The takeaway? Brands must understand that value today is about more than just cost, it’s about cultural capital.

What We Can Learn from Toys“R”Us, Apple, and Walmart

Let’s talk about three very different case studies that say a lot about how brands are navigating this new landscape.

Toys“R”Us is attempting a comeback, but to succeed, they can’t just rely on nostalgia. If they want to win over today’s families, they’ll need to deliver something Amazon can’t: experience, ritual, and shared memories. Think Build-A-Bear, not a toy warehouse. Today’s best retailers aren’t just stores, they’re memory-making machines.

Apple, on the other hand, may have missed the mark with its $229 “iPhone sock.” While it had the design pedigree and media buzz, it lacked clarity of purpose. Was it a joke? A fashion statement? A legit accessory? In an Attention Economy, ambiguity can be costly, unless you fully commit to the bit.

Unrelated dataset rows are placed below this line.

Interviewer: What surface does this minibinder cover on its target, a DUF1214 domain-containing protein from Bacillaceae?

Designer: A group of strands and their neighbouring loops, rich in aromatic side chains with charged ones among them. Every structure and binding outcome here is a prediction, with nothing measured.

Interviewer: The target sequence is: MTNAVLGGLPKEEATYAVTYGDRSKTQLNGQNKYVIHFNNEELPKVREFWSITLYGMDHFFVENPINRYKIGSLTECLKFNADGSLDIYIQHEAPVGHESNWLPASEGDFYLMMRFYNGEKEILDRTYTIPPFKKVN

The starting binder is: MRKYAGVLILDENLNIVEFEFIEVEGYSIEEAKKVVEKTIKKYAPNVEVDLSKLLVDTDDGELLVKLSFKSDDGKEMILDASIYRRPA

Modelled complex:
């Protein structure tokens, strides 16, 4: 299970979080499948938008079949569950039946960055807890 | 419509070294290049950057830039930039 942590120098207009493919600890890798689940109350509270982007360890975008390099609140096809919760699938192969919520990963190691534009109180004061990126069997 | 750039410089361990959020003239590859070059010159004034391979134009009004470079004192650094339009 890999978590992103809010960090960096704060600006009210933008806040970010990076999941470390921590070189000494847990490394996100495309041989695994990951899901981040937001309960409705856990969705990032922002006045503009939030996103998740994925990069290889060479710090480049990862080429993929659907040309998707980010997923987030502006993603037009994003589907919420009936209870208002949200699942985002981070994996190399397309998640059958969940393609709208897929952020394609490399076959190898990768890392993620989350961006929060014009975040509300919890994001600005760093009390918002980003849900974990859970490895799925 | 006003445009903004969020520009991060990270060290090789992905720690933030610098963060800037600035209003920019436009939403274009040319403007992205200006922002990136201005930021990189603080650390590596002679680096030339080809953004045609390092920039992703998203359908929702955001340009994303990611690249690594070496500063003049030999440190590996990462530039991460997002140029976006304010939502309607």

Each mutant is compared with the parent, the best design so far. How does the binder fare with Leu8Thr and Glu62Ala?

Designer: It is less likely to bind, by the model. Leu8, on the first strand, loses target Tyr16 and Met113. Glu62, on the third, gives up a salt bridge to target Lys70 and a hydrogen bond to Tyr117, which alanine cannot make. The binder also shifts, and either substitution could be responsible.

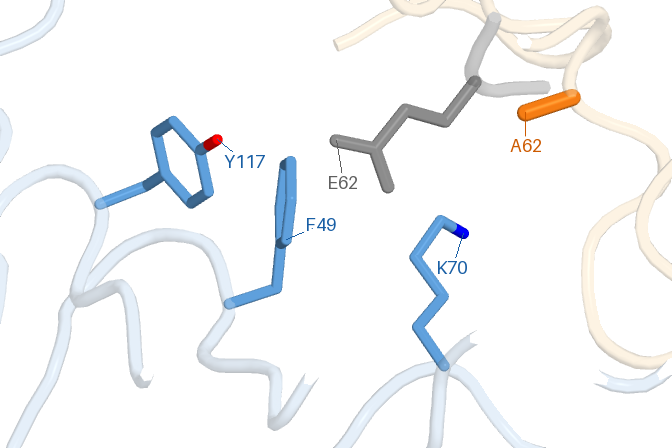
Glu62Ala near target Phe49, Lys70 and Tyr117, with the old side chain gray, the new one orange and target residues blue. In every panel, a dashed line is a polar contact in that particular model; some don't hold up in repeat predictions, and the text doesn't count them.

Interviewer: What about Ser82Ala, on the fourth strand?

Walmart, under Doug McMillon’s leadership, has been the opposite of ambiguous. His vision was clear: transform Walmart into a tech-forward, omni-channel powerhouse. He took short-term hits on the stock price to make long-term investments in digital infrastructure and talent. And it paid off. Walmart is now not just a price leader, it’s a retail innovation leader. And perhaps most importantly, it’s managed to attract a more affluent audience without losing its base.

Designing for the Distracted Shopper

So what should brands actually do with all of this?

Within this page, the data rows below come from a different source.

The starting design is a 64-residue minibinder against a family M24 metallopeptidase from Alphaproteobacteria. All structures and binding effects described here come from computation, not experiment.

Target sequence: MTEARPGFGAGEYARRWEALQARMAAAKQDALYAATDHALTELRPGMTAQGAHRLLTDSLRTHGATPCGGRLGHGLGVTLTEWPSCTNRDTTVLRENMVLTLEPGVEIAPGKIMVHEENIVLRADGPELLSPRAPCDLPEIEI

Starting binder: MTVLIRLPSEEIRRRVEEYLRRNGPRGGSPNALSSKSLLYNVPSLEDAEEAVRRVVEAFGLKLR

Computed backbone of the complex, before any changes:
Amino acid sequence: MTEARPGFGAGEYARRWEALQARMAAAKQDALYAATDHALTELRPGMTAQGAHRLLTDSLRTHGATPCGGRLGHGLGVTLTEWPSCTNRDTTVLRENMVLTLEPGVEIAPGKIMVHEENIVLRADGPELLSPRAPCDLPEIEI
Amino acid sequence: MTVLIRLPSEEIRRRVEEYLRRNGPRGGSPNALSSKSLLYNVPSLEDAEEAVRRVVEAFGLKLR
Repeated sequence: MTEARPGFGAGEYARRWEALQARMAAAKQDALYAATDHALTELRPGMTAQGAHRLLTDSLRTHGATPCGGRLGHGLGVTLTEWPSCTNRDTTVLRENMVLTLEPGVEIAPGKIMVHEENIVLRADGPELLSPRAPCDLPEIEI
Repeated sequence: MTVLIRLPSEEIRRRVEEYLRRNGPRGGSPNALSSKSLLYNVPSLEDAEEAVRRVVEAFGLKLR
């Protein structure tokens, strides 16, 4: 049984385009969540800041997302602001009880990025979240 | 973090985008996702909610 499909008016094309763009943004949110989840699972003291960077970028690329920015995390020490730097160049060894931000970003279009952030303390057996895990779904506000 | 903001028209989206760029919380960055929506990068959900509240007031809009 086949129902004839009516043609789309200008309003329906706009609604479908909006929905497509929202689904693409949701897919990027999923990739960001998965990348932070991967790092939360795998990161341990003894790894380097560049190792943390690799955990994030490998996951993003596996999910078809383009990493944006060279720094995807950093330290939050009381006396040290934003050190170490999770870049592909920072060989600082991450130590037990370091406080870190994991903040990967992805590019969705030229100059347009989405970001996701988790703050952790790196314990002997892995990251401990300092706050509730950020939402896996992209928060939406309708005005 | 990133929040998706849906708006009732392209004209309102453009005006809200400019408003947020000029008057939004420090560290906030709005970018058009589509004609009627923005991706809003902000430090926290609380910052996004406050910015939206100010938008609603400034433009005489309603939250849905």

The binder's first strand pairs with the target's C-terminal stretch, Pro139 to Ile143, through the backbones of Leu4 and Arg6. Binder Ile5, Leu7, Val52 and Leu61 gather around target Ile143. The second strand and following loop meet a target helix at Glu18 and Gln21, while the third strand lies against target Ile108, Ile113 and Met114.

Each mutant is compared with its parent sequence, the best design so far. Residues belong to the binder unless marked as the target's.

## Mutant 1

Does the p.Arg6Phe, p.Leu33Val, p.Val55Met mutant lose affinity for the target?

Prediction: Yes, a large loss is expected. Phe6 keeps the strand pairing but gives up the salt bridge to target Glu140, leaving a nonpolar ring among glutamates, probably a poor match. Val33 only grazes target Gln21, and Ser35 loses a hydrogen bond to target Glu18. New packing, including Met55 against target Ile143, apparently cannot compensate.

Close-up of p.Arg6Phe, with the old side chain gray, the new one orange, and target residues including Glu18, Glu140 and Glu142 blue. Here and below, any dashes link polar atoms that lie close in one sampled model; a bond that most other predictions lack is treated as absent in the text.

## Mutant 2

Here are some starting points:

  1. Rethink AttentionInstead of buying more impressions, aim to earn attention with creativity that makes people feel seen, heard, or inspired, even for just a second.
  2. Build Emotional ConnectionFocus on what your brand stands for, not just what it sells. Craft stories and experiences that create a sense of belonging.
  3. Design for DiscoveryThink beyond the transaction. How can your brand invite people in? How can you create rituals, adventures, or moments of surprise?
  4. Lean Into AnalogExplore how tactile, in-person, or human-first experiences can cut through the noise. The future isn’t fully digital, it’s phygital.
  5. Use Digital StrategicallyJust because a platform exists doesn’t mean you need to be on it. Ask: is this where my audience is, and does this format let me tell my story in the best way?

Final Thought: Meaning is the New Media

At the end of the day, it’s not about marketing harder, it’s about marketing smarter.

Today’s consumers are overloaded with information but starved for meaning. They want brands that reflect who they are, support what they care about, and help them find clarity in a cluttered world.

If you want to thrive in the Attention Economy, stop shouting. Start connecting.

Because the brands that will win aren’t the ones that chase attention. They’re the ones that deserve it.